Investigation of Quantum Droplet: An Analytical Approach

TL;DR

This paper analytically investigates the formation and stability of quantum droplets in quasi-one-dimensional Bose-Einstein condensates, highlighting the balance of interactions and providing solutions to the modified Gross-Pitaevskii equation.

Contribution

It introduces two analytical solutions to the cubic-quartic nonlinear Schrödinger equation for droplet formation and analyzes their stability in a quasi-one-dimensional setting.

Findings

Analytical solutions to the CQNLSE were derived and verified numerically.

Parameter regimes for stable droplet formation were identified.

Regions of soliton dominance and self-bound droplets were mapped.

Abstract

Recent observations of droplets in dipolar and binary Bose-Einstein condensate (BEC) motivates us to study the theory of droplet formation in detail. Precisely, we are interested in investigating the possibility of droplet formation in a quasi-one-dimensional geometry.
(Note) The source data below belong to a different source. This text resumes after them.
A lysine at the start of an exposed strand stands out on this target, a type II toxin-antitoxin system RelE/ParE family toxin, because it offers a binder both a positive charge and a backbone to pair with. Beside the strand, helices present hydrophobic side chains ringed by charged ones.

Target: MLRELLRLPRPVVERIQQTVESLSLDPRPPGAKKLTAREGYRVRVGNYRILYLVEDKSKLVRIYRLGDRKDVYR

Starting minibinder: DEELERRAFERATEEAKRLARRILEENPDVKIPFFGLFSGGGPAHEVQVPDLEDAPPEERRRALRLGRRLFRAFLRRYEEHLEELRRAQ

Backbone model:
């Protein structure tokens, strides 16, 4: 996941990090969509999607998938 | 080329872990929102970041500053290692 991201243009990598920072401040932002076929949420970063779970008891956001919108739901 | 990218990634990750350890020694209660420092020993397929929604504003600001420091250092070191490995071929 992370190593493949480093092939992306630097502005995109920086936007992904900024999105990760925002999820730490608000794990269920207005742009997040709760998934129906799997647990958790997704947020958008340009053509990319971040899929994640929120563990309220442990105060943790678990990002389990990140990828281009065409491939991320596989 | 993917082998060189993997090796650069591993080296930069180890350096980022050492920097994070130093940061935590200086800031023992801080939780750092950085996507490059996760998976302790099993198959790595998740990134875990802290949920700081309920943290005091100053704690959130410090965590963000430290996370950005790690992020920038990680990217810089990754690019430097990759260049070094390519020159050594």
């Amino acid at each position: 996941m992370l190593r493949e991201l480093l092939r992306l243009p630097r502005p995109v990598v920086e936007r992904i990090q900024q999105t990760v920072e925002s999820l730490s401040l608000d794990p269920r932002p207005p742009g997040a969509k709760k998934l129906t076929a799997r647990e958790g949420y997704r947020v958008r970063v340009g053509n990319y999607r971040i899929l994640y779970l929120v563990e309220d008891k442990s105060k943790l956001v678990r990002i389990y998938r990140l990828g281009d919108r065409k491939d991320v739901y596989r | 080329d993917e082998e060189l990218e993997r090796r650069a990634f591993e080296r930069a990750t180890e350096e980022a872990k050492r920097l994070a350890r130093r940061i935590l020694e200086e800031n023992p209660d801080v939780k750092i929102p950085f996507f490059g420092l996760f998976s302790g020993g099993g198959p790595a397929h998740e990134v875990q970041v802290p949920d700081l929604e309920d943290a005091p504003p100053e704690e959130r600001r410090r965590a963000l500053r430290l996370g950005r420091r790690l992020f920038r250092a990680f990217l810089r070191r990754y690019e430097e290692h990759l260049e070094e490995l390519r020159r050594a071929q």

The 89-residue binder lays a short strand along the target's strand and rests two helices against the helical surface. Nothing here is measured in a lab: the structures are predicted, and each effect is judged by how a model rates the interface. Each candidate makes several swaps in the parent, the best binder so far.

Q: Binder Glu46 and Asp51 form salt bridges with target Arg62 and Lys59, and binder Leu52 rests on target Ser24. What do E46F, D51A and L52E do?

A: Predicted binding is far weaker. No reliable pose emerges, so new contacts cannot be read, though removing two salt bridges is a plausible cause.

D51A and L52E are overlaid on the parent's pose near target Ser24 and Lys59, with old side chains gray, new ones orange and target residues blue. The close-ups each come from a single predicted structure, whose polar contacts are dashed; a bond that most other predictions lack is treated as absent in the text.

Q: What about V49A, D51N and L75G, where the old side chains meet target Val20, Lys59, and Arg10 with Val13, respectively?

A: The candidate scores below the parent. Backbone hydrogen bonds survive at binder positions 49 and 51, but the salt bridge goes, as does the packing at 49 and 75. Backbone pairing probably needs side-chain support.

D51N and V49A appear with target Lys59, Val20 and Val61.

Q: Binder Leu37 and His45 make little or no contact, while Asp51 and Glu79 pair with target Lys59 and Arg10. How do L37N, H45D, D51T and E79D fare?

The recent observations have concluded that the droplets are stabilized by the competition between effective mean-field and beyond mean-field interaction. Hence, it is possible to map the effective equation of motion to a cubic-quartic nonlinear Schr\"odinger equation (CQNLSE). We obtain two analytical solutions of the modified Gross-Pitaevskii equation or CQNLSE and verified them numerically. Based on their stability we investigate the parameter regime for which droplets can form. The effective potential allows us to conclude about the regions of soliton domination and self-bound droplet formations.